Sports Nutrition

Protein Needs in Athletes

  • Water is the most important nutrient for active people.

  • When you sweat, you lose water, which must be replaced. Drink fluids before, during, and after workouts.

  • Water is a fine choice for most workouts. However; during continuous workouts of greater than 90 minutes, your body may benefit from a sports drink.

  • Sports drinks have two very important ingredients - electrolytes and carbohydrates.

  • Carbohydrates in sports drinks provide extra energy. The most effective sports drinks contain 15 to 18 grams of carbohydrate in every 8 ounces of fluid.
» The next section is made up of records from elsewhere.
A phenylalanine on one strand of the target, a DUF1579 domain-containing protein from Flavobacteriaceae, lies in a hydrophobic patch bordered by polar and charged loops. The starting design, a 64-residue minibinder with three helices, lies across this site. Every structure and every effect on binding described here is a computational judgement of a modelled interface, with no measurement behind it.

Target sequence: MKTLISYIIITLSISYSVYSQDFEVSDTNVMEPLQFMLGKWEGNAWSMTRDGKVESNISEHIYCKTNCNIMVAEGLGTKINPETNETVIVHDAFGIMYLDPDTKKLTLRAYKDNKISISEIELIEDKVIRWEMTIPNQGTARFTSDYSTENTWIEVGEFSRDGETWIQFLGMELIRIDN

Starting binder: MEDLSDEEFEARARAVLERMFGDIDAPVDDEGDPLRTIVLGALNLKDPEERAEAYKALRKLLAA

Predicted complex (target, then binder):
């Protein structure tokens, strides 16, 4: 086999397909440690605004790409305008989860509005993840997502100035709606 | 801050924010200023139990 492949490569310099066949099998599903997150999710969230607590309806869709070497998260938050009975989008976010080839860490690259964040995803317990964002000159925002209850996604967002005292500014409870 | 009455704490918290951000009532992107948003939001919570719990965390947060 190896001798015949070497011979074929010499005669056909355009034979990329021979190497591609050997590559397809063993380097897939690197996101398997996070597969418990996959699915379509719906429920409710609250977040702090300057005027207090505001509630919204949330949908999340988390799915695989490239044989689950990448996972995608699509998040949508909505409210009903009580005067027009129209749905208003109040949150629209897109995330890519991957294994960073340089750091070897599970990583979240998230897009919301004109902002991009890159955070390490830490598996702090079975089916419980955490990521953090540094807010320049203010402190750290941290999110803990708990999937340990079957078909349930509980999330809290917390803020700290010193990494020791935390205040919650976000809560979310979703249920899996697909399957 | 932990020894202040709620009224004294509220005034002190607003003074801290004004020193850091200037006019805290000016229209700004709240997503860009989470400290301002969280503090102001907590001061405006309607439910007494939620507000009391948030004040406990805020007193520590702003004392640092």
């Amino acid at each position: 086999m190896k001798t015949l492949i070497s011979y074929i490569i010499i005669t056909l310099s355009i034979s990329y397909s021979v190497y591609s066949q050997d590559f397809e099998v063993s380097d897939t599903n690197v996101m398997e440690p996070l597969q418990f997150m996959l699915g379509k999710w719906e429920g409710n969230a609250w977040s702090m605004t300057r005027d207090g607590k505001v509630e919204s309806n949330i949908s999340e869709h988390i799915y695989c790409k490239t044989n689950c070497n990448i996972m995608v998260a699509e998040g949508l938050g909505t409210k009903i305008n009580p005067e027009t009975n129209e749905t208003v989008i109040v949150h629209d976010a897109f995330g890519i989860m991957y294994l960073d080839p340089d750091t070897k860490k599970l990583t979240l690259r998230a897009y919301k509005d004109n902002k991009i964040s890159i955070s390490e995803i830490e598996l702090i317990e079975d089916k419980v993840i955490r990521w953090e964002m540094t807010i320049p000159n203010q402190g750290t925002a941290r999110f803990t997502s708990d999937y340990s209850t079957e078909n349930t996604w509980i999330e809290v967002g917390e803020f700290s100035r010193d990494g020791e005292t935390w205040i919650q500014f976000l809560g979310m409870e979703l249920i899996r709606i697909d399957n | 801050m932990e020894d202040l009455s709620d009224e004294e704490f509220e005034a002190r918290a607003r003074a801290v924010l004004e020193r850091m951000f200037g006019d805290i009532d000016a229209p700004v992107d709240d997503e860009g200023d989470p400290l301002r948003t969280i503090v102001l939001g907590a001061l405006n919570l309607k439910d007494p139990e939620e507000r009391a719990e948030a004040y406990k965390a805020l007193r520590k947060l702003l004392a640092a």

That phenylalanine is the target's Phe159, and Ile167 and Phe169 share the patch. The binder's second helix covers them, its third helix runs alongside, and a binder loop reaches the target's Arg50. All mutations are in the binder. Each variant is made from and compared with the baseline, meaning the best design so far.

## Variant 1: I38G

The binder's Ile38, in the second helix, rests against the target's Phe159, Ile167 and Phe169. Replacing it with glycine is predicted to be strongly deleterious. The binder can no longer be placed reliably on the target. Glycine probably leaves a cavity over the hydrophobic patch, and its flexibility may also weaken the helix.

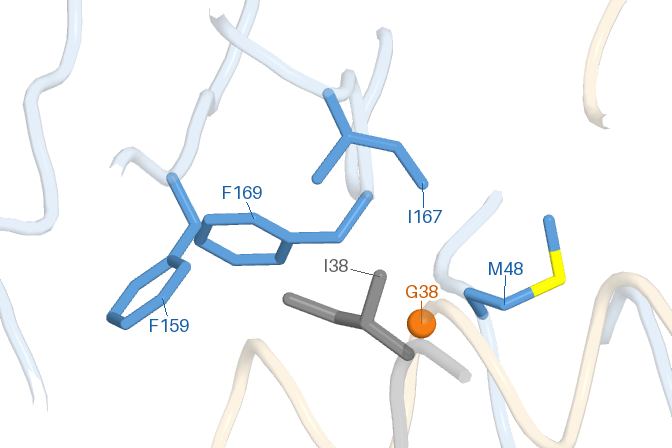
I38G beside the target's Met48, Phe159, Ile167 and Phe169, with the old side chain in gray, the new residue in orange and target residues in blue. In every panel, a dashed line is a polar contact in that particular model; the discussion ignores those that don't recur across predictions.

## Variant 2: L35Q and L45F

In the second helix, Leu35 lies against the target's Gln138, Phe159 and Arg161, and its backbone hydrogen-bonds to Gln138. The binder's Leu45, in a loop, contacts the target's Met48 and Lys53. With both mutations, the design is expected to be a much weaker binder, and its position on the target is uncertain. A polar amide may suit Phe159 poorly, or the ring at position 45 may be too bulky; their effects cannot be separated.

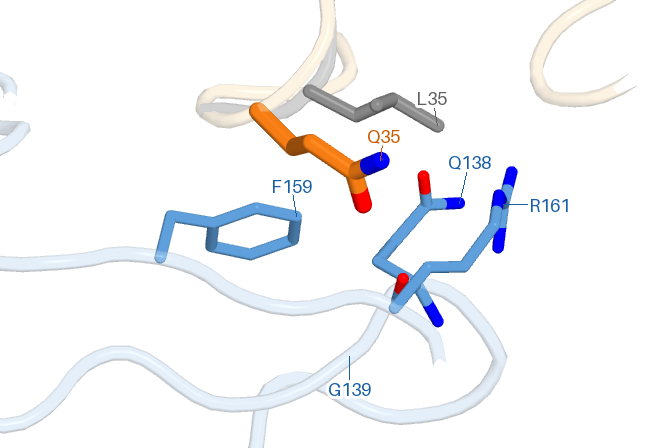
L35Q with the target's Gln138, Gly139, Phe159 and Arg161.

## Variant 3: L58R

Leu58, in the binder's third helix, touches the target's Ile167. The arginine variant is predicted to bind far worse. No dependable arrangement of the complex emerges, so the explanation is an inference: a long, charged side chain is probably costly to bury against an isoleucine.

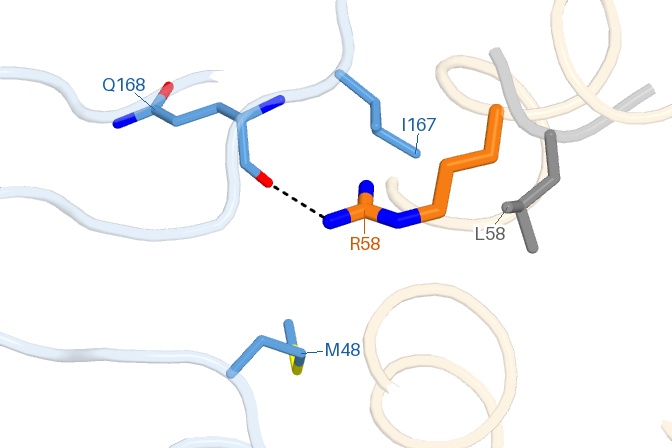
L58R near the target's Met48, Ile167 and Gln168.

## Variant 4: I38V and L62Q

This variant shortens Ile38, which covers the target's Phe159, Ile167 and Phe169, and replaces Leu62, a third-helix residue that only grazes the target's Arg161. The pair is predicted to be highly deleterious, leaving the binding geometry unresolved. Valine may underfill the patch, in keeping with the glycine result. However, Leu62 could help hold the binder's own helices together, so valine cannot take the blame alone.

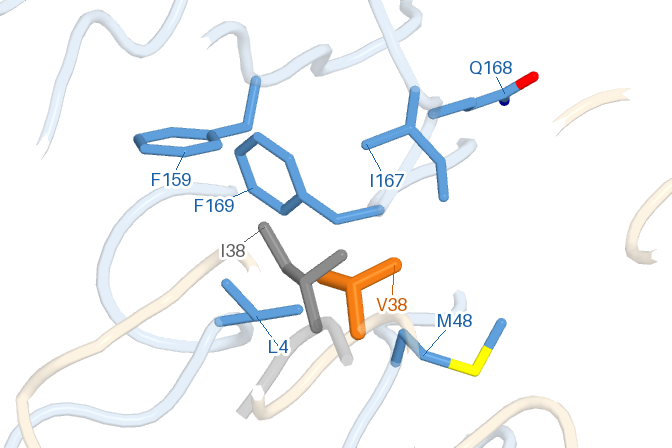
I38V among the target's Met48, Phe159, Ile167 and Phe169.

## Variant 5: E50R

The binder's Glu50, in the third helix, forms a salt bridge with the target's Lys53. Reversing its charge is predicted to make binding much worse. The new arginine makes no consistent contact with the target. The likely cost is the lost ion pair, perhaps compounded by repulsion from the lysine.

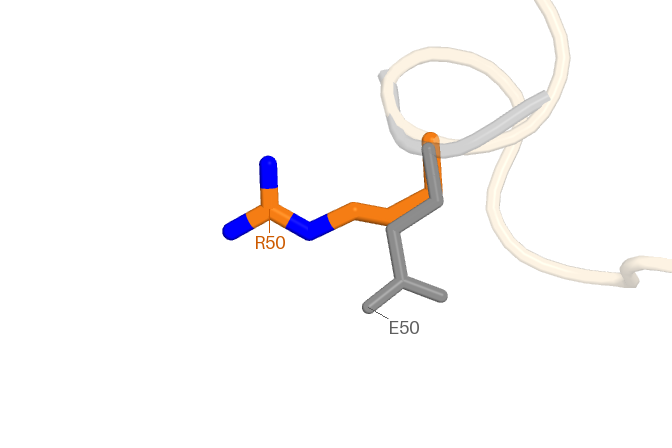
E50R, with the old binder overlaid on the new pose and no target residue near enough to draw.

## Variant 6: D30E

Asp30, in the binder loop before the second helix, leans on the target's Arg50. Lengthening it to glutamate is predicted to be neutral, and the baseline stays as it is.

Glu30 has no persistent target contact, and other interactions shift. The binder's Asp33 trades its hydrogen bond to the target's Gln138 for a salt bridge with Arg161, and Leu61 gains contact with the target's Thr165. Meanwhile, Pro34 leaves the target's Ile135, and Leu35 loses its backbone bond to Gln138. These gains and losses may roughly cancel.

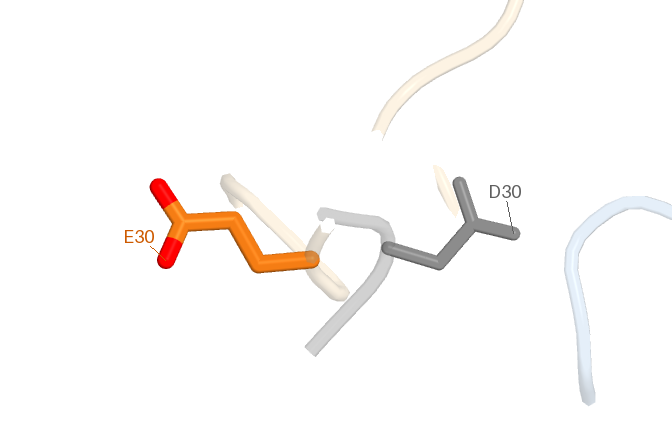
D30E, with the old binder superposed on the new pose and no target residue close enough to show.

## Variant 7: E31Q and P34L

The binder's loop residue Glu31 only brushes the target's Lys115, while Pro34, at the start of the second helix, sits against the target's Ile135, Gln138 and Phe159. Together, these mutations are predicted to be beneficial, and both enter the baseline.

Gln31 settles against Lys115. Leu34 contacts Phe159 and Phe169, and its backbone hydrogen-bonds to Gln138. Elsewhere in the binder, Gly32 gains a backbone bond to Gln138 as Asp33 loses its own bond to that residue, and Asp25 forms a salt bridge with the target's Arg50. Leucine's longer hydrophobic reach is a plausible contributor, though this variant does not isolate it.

  • Carbohydrates are sugars and starches, and they are found in foods such as breads, cereals, fruits, vegetables, pasta, milk, honey, syrups and table sugar.

  • Sugars and starches are broken down by your body into glucose, which is used by your muscles for energy.

  • Building muscle depends on your genes, how hard you train, and whether you get enough calories.


  • The best way to make sure you are not getting too many or too few calories is to check your weight from time to time.


  • Lack of calcium can contribute to stress fractures and the bone disease, osteoporosis.


  • The average American diet has more than enough protein for muscle building. Extra protein is eliminated from the body or stored as fat.


  • For health and peak performance, more than half your daily calories should come from carbohydrates.